Using the soldering iron, install two M3 nuts in their traps (see next picture). We will use them later to bolt there the connector.
Put the cover on the top triangle and insert the wires through it. Don't bolt it yet.
Cut 10cm of black wire for connecting the DB15 GND shield to the framework. Solder a ring crimp connector on one side of the wire (or make a ring with the own wire) and pass it through the wiring hole. The ring connector is at the bottom side.
Cut approx. 30cm of red wire and solder a ring to it. Insert it through the wiring hole. This will be the auto-levelling wire. Solder the crocodile clamp on the other side.
Solder the black cable to the DB15 shield. Solder also the rest of wires to the pins except the auto-levelling red wire. Use heat shrink to insulate the connections.
Using two M3x8mm screws, attach the DB15 connector to the cover, and using two M3x10mm screws and two nuts, install the DB15 cover on the triangle.

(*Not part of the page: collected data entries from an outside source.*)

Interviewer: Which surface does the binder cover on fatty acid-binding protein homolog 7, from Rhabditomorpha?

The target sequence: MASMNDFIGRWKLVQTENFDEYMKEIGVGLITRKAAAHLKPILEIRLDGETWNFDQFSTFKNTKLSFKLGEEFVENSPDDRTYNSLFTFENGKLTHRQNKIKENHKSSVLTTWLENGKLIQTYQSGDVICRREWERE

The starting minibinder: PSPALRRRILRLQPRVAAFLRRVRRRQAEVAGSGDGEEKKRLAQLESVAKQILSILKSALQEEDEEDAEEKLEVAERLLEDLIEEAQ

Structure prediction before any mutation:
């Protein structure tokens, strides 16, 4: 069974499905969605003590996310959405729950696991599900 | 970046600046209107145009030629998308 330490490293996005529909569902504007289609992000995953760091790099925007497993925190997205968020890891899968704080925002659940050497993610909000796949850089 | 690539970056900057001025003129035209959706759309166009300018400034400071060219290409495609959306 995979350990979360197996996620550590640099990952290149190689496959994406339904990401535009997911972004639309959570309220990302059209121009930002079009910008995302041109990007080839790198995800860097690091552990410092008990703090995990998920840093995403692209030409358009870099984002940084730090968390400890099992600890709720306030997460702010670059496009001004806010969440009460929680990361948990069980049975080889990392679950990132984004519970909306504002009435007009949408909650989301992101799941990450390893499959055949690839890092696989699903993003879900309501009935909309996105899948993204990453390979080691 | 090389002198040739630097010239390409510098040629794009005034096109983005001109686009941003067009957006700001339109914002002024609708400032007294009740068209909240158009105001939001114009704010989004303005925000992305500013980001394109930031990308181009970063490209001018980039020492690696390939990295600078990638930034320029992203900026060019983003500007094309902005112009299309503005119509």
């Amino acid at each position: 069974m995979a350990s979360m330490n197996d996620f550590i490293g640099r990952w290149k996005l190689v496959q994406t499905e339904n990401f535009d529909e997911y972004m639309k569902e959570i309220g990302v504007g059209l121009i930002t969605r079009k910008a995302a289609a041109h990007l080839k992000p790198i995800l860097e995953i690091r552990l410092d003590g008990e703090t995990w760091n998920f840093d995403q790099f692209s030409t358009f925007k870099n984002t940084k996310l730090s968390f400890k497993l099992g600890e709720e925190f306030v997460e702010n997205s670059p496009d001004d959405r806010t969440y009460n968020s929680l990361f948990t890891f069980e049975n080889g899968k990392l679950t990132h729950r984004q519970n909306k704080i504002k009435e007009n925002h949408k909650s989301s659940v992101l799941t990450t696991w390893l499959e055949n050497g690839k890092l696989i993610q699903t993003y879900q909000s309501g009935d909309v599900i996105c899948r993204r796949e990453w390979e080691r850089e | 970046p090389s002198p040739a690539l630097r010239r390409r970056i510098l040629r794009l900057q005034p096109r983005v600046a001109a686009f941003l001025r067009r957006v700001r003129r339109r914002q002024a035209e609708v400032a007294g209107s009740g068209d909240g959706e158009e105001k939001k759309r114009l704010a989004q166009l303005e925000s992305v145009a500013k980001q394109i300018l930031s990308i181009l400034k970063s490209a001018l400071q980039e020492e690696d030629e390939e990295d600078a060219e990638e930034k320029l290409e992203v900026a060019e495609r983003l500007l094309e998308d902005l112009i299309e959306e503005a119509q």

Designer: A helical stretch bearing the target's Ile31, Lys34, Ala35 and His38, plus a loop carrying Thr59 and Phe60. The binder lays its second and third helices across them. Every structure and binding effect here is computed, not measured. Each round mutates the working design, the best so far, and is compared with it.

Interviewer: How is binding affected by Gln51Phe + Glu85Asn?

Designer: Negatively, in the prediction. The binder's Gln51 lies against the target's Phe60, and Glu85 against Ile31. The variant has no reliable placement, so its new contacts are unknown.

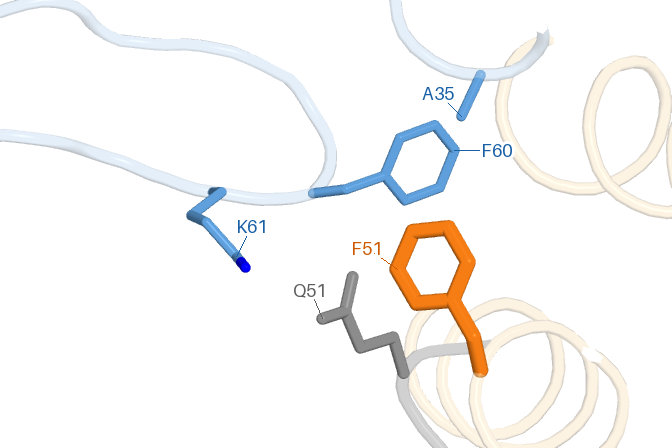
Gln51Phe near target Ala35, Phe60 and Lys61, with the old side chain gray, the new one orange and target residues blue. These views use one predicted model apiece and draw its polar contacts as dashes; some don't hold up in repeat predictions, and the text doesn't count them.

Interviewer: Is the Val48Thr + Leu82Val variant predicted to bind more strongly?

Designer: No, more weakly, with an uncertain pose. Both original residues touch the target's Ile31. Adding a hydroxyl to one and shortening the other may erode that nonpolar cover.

Before screwing one of the nuts, insert the rings of the GND and auto-levelling wires on the bolt. Then insert a washer and then the nut. Tighten both screws and nuts.
The framework is almost assembled, and looks like the following pictures:
Finally using three M3x16mm bolts and nyloc nuts install the ToolHead Retainer knobs.
In next chapter you will install the electronics.